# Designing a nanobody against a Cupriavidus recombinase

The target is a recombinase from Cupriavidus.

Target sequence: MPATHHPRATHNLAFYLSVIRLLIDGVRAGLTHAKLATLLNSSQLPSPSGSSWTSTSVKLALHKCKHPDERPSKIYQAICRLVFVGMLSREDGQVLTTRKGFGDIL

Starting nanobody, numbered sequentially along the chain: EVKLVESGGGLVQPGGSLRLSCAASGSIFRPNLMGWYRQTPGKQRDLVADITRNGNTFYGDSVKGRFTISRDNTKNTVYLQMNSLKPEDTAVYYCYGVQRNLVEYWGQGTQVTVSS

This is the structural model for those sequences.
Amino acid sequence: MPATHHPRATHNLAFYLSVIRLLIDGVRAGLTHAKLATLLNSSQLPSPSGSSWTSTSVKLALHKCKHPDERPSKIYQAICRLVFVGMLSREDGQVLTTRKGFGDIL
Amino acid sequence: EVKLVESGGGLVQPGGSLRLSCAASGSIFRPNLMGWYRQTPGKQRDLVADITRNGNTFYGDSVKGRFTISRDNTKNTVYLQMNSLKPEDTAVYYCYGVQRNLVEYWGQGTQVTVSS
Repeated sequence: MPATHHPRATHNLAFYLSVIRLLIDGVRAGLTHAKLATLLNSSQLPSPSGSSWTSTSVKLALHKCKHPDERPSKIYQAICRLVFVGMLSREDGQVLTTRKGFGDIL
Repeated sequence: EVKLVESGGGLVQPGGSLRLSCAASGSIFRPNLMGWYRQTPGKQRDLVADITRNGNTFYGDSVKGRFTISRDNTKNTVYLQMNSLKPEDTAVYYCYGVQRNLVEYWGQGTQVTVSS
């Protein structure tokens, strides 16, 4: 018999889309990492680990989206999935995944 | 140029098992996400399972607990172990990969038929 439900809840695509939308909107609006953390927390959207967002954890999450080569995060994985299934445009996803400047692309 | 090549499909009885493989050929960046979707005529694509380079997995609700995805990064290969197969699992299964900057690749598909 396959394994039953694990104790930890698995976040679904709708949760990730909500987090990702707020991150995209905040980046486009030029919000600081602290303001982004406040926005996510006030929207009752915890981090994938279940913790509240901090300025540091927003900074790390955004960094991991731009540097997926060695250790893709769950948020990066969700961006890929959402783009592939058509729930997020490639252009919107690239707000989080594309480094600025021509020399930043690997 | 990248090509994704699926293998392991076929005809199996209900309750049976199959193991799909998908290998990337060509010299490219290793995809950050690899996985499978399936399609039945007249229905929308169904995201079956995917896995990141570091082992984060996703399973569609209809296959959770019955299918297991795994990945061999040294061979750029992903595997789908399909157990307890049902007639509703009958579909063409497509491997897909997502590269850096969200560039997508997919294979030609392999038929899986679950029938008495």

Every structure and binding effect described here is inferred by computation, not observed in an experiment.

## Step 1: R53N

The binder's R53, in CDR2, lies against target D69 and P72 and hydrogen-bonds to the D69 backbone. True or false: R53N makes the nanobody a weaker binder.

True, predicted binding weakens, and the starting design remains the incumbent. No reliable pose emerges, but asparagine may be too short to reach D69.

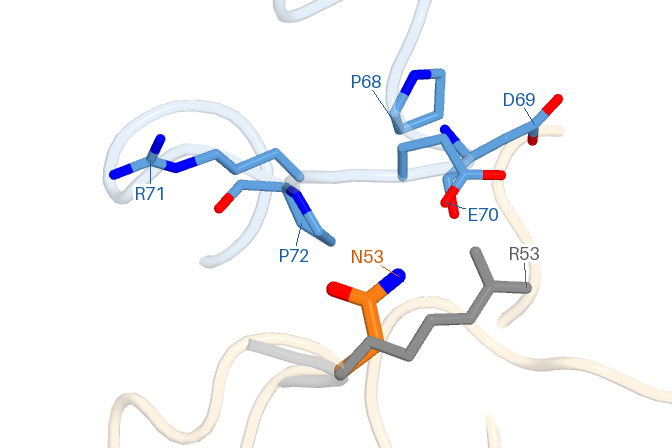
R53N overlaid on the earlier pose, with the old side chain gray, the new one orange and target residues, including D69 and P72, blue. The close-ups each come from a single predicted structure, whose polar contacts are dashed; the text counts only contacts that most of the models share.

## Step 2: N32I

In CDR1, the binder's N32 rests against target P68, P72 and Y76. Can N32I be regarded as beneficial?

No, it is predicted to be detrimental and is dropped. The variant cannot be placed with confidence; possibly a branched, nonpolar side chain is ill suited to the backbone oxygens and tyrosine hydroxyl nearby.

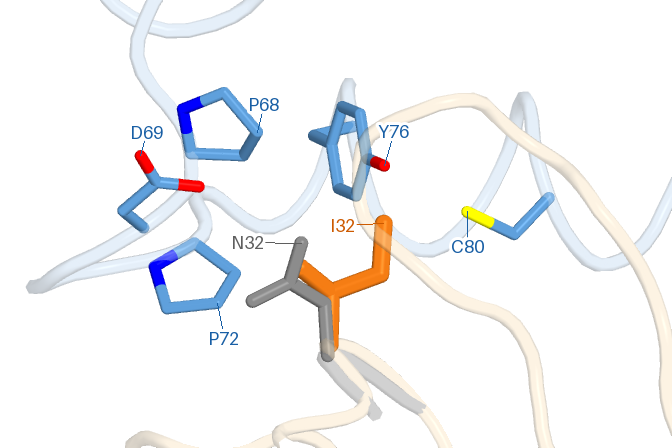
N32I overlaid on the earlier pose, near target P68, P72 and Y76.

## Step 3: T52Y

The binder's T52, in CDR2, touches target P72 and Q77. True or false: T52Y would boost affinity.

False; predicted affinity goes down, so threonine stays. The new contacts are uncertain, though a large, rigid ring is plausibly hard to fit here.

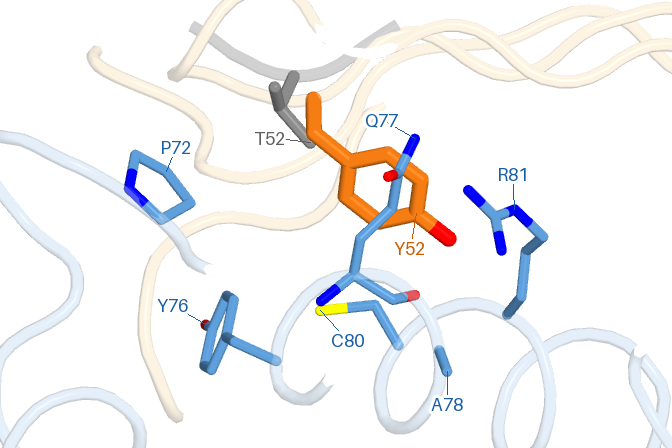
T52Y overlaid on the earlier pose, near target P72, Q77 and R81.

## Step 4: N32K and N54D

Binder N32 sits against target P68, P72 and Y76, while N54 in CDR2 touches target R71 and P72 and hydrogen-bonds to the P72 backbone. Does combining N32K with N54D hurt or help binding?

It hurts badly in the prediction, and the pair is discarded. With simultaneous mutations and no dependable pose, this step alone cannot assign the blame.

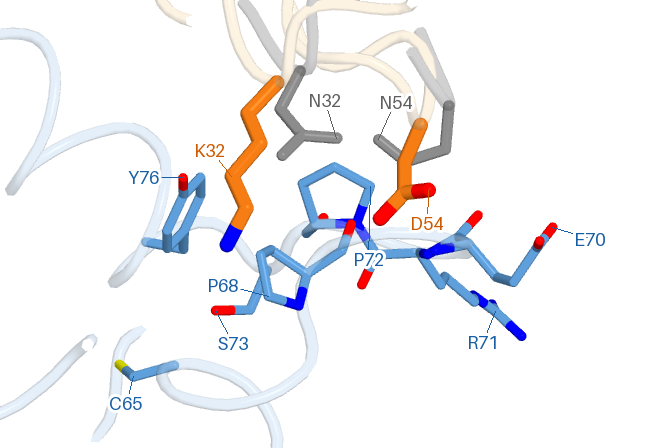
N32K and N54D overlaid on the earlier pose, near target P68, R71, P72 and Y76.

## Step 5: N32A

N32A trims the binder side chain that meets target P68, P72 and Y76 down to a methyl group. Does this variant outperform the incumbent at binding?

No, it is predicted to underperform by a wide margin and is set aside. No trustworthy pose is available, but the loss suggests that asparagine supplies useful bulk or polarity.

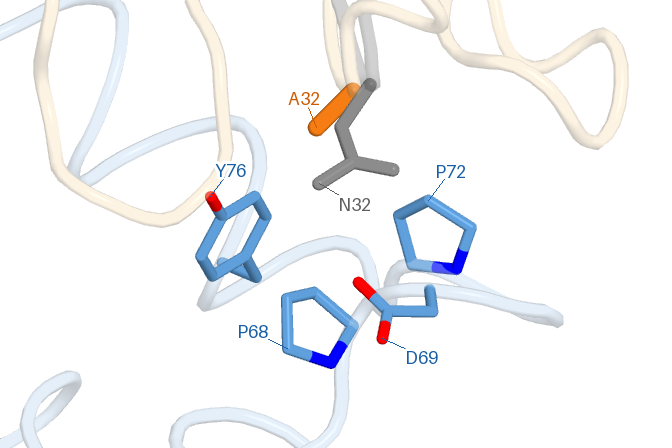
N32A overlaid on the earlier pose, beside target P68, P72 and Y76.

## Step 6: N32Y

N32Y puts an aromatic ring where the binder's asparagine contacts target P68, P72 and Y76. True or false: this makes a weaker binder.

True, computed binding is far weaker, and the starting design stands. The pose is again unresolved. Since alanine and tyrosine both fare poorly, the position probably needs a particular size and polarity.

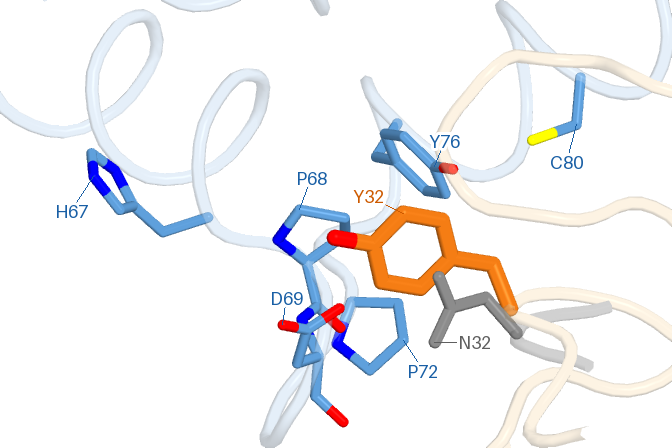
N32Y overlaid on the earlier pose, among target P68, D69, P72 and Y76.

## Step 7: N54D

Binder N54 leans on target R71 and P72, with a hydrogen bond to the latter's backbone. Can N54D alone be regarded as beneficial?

Your assignment:
A verbatim copy of every record above is required, with all pictures omitted.

Result for this task:
# Designing a nanobody against a Cupriavidus recombinase

The target is a recombinase from Cupriavidus.

Target sequence: MPATHHPRATHNLAFYLSVIRLLIDGVRAGLTHAKLATLLNSSQLPSPSGSSWTSTSVKLALHKCKHPDERPSKIYQAICRLVFVGMLSREDGQVLTTRKGFGDIL

Starting nanobody, numbered sequentially along the chain: EVKLVESGGGLVQPGGSLRLSCAASGSIFRPNLMGWYRQTPGKQRDLVADITRNGNTFYGDSVKGRFTISRDNTKNTVYLQMNSLKPEDTAVYYCYGVQRNLVEYWGQGTQVTVSS

This is the structural model for those sequences.
Amino acid sequence: MPATHHPRATHNLAFYLSVIRLLIDGVRAGLTHAKLATLLNSSQLPSPSGSSWTSTSVKLALHKCKHPDERPSKIYQAICRLVFVGMLSREDGQVLTTRKGFGDIL
Amino acid sequence: EVKLVESGGGLVQPGGSLRLSCAASGSIFRPNLMGWYRQTPGKQRDLVADITRNGNTFYGDSVKGRFTISRDNTKNTVYLQMNSLKPEDTAVYYCYGVQRNLVEYWGQGTQVTVSS
Repeated sequence: MPATHHPRATHNLAFYLSVIRLLIDGVRAGLTHAKLATLLNSSQLPSPSGSSWTSTSVKLALHKCKHPDERPSKIYQAICRLVFVGMLSREDGQVLTTRKGFGDIL
Repeated sequence: EVKLVESGGGLVQPGGSLRLSCAASGSIFRPNLMGWYRQTPGKQRDLVADITRNGNTFYGDSVKGRFTISRDNTKNTVYLQMNSLKPEDTAVYYCYGVQRNLVEYWGQGTQVTVSS
């Protein structure tokens, strides 16, 4: 018999889309990492680990989206999935995944 | 140029098992996400399972607990172990990969038929 439900809840695509939308909107609006953390927390959207967002954890999450080569995060994985299934445009996803400047692309 | 090549499909009885493989050929960046979707005529694509380079997995609700995805990064290969197969699992299964900057690749598909 396959394994039953694990104790930890698995976040679904709708949760990730909500987090990702707020991150995209905040980046486009030029919000600081602290303001982004406040926005996510006030929207009752915890981090994938279940913790509240901090300025540091927003900074790390955004960094991991731009540097997926060695250790893709769950948020990066969700961006890929959402783009592939058509729930997020490639252009919107690239707000989080594309480094600025021509020399930043690997 | 990248090509994704699926293998392991076929005809199996209900309750049976199959193991799909998908290998990337060509010299490219290793995809950050690899996985499978399936399609039945007249229905929308169904995201079956995917896995990141570091082992984060996703399973569609209809296959959770019955299918297991795994990945061999040294061979750029992903595997789908399909157990307890049902007639509703009958579909063409497509491997897909997502590269850096969200560039997508997919294979030609392999038929899986679950029938008495």

Every structure and binding effect described here is inferred by computation, not observed in an experiment.

## Step 1: R53N

The binder's R53, in CDR2, lies against target D69 and P72 and hydrogen-bonds to the D69 backbone. True or false: R53N makes the nanobody a weaker binder.

True, predicted binding weakens, and the starting design remains the incumbent. No reliable pose emerges, but asparagine may be too short to reach D69.

R53N overlaid on the earlier pose, with the old side chain gray, the new one orange and target residues, including D69 and P72, blue. The close-ups each come from a single predicted structure, whose polar contacts are dashed; the text counts only contacts that most of the models share.

## Step 2: N32I

In CDR1, the binder's N32 rests against target P68, P72 and Y76. Can N32I be regarded as beneficial?

No, it is predicted to be detrimental and is dropped. The variant cannot be placed with confidence; possibly a branched, nonpolar side chain is ill suited to the backbone oxygens and tyrosine hydroxyl nearby.

N32I overlaid on the earlier pose, near target P68, P72 and Y76.

## Step 3: T52Y

The binder's T52, in CDR2, touches target P72 and Q77. True or false: T52Y would boost affinity.

False; predicted affinity goes down, so threonine stays. The new contacts are uncertain, though a large, rigid ring is plausibly hard to fit here.

T52Y overlaid on the earlier pose, near target P72, Q77 and R81.

## Step 4: N32K and N54D

Binder N32 sits against target P68, P72 and Y76, while N54 in CDR2 touches target R71 and P72 and hydrogen-bonds to the P72 backbone. Does combining N32K with N54D hurt or help binding?

It hurts badly in the prediction, and the pair is discarded. With simultaneous mutations and no dependable pose, this step alone cannot assign the blame.

N32K and N54D overlaid on the earlier pose, near target P68, R71, P72 and Y76.

## Step 5: N32A

N32A trims the binder side chain that meets target P68, P72 and Y76 down to a methyl group. Does this variant outperform the incumbent at binding?

No, it is predicted to underperform by a wide margin and is set aside. No trustworthy pose is available, but the loss suggests that asparagine supplies useful bulk or polarity.

N32A overlaid on the earlier pose, beside target P68, P72 and Y76.

## Step 6: N32Y

N32Y puts an aromatic ring where the binder's asparagine contacts target P68, P72 and Y76. True or false: this makes a weaker binder.

True, computed binding is far weaker, and the starting design stands. The pose is again unresolved. Since alanine and tyrosine both fare poorly, the position probably needs a particular size and polarity.

N32Y overlaid on the earlier pose, among target P68, D69, P72 and Y76.

## Step 7: N54D

Binder N54 leans on target R71 and P72, with a hydrogen bond to the latter's backbone. Can N54D alone be regarded as beneficial?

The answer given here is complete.